Yosef has evolved from a shy girl who rarely spoke, stuttered and blushed frequently, to a social activist who represents Israeli youth. "I am not there [at the ceremony] as Gal, but as a representative of Israel's youth - we stand together and light the torch and put ourselves on the map," she tells The Jerusalem Post. "We have an active and caring youth."   

Yosef represents youth in the Knesset as well as in a multitude of other official and informal capacities; she led student protests against teachers' sanctions, and battles against drug and alcohol use among teens. The Petah Tikva resident says she originally got involved with the school council with the agenda of having uniform logos removed, but her priorities quickly changed. She went from there to the city council, then the district council and eventually the national one. She felt like people were listening to her, and that she actually had the power to change things, not just sit at home and complain. She believes the most meaningful thing she does is helping youth solve their problems, presumably providing valuable insight into her counterparts' issues that an adult would lack.   

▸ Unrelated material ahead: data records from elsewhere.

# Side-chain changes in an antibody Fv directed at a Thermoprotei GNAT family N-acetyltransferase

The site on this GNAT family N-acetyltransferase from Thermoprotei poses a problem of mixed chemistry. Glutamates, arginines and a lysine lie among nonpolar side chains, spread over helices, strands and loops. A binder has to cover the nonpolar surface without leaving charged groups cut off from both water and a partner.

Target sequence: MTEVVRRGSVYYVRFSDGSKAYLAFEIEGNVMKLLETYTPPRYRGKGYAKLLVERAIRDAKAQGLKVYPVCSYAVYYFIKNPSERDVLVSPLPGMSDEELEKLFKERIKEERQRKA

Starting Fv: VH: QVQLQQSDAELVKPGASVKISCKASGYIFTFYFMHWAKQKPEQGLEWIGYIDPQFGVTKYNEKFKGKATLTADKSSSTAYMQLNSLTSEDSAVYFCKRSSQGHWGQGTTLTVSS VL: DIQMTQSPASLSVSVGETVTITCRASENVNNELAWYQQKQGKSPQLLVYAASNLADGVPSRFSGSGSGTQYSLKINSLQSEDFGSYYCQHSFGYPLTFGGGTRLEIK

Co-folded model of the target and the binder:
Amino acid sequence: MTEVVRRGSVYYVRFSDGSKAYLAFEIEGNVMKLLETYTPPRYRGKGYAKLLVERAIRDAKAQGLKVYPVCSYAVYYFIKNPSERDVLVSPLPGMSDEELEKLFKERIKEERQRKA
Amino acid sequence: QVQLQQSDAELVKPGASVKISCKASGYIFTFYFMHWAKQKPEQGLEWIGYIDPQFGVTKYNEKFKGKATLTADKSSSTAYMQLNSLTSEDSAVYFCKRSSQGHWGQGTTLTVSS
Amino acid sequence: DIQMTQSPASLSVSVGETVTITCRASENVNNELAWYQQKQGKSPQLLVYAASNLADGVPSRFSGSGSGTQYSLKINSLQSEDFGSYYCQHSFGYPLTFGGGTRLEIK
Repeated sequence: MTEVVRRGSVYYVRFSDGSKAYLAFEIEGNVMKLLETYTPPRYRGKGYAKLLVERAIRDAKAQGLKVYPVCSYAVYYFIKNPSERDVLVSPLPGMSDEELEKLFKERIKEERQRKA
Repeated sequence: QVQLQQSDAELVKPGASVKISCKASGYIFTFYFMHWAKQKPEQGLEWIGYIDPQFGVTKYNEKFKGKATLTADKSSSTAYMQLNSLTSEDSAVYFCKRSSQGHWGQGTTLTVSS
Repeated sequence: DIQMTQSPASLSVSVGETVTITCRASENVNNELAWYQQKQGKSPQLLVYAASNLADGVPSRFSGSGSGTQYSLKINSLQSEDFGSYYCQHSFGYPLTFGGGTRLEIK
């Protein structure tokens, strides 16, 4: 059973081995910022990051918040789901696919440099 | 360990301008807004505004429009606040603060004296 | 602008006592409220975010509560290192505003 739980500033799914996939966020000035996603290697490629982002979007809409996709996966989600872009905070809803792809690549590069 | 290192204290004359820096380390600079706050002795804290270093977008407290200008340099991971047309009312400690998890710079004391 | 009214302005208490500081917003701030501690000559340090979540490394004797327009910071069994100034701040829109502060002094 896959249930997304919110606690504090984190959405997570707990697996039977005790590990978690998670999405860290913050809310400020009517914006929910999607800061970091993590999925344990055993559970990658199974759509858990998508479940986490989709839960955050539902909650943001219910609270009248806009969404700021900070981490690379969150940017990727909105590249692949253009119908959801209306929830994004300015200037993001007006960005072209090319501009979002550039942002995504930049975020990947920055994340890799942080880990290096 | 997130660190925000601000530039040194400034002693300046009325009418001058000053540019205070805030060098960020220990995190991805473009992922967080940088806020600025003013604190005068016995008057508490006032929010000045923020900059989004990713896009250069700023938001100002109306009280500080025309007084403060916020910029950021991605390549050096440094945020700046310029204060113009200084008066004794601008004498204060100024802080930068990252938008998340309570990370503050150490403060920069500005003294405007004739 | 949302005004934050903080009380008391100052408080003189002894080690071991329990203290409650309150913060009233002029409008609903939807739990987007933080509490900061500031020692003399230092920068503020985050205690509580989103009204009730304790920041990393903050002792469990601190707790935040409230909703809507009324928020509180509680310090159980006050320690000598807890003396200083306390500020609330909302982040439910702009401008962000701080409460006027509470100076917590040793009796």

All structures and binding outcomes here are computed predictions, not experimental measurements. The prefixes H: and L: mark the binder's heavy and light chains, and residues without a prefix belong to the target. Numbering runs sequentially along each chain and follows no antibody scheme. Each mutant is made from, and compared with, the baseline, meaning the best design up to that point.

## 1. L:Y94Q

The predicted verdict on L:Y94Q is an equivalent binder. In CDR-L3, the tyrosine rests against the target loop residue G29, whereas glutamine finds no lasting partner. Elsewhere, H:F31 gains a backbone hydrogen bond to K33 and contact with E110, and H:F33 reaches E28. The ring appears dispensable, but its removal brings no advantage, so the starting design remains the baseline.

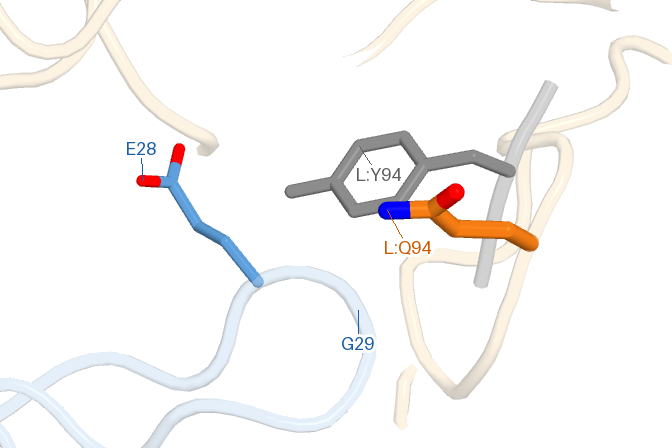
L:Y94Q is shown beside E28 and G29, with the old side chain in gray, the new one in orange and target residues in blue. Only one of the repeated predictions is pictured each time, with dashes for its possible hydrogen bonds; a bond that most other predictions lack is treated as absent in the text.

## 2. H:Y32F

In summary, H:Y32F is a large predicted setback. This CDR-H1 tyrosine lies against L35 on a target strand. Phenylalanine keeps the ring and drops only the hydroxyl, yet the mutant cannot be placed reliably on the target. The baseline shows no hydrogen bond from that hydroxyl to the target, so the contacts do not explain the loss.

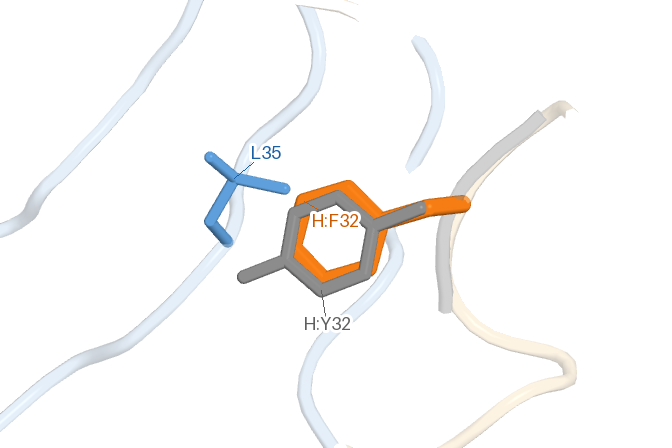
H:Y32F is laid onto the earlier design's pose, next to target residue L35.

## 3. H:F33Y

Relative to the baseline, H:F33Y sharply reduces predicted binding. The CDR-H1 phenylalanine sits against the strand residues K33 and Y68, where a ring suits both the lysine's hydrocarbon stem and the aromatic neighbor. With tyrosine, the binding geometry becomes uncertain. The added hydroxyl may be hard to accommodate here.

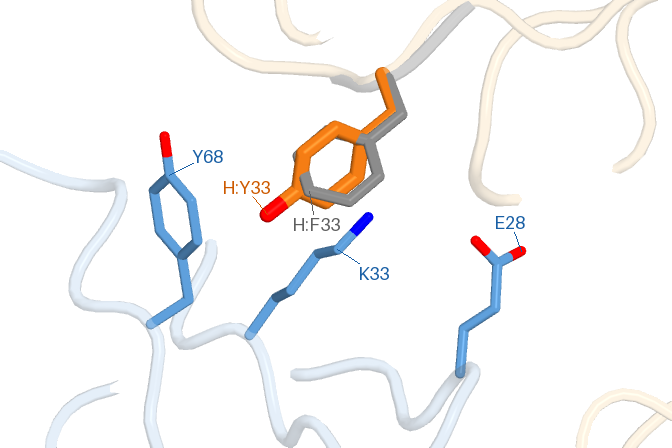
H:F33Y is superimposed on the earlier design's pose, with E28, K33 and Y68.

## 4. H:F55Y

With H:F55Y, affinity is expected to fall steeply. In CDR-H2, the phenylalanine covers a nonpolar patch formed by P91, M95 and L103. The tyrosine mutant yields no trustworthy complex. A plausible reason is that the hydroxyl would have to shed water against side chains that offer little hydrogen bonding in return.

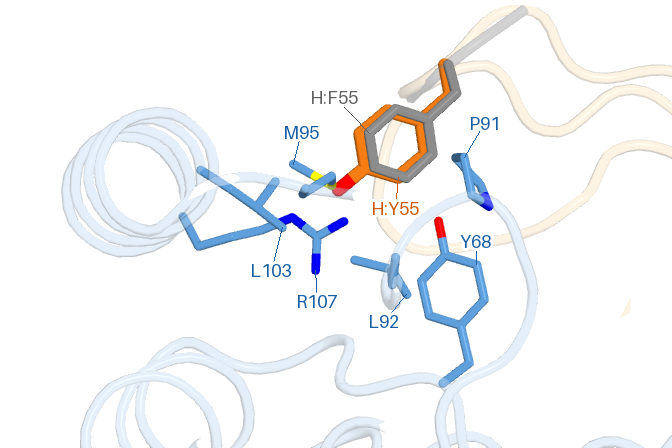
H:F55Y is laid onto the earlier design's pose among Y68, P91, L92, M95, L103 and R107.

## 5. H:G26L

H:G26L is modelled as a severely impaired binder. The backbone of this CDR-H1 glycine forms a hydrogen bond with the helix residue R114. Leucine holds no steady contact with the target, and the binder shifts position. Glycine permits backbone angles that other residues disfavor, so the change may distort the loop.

Yosef recently returned from a Holocaust-education school trip to Poland, an experience that had a tremendous impact on her, making this year's Independence Day particularly significant to her. "I think this feeling of holding the Israeli flag and singing HaTikva now feels much more meaningful to me because I understand that it's not taken for granted that we have this nation that is ours - democratic and Jewish. We have to preserve it and continue feeling secure in it. If we don't look after it, then it won't exist."

She has high hopes for her generation: that they will grow to be active, caring adults who will constantly strive to improve their environment, and ensure that their children will grow up in a safe country. Her own personal dream is to serve as a fighter pilot in the IDF.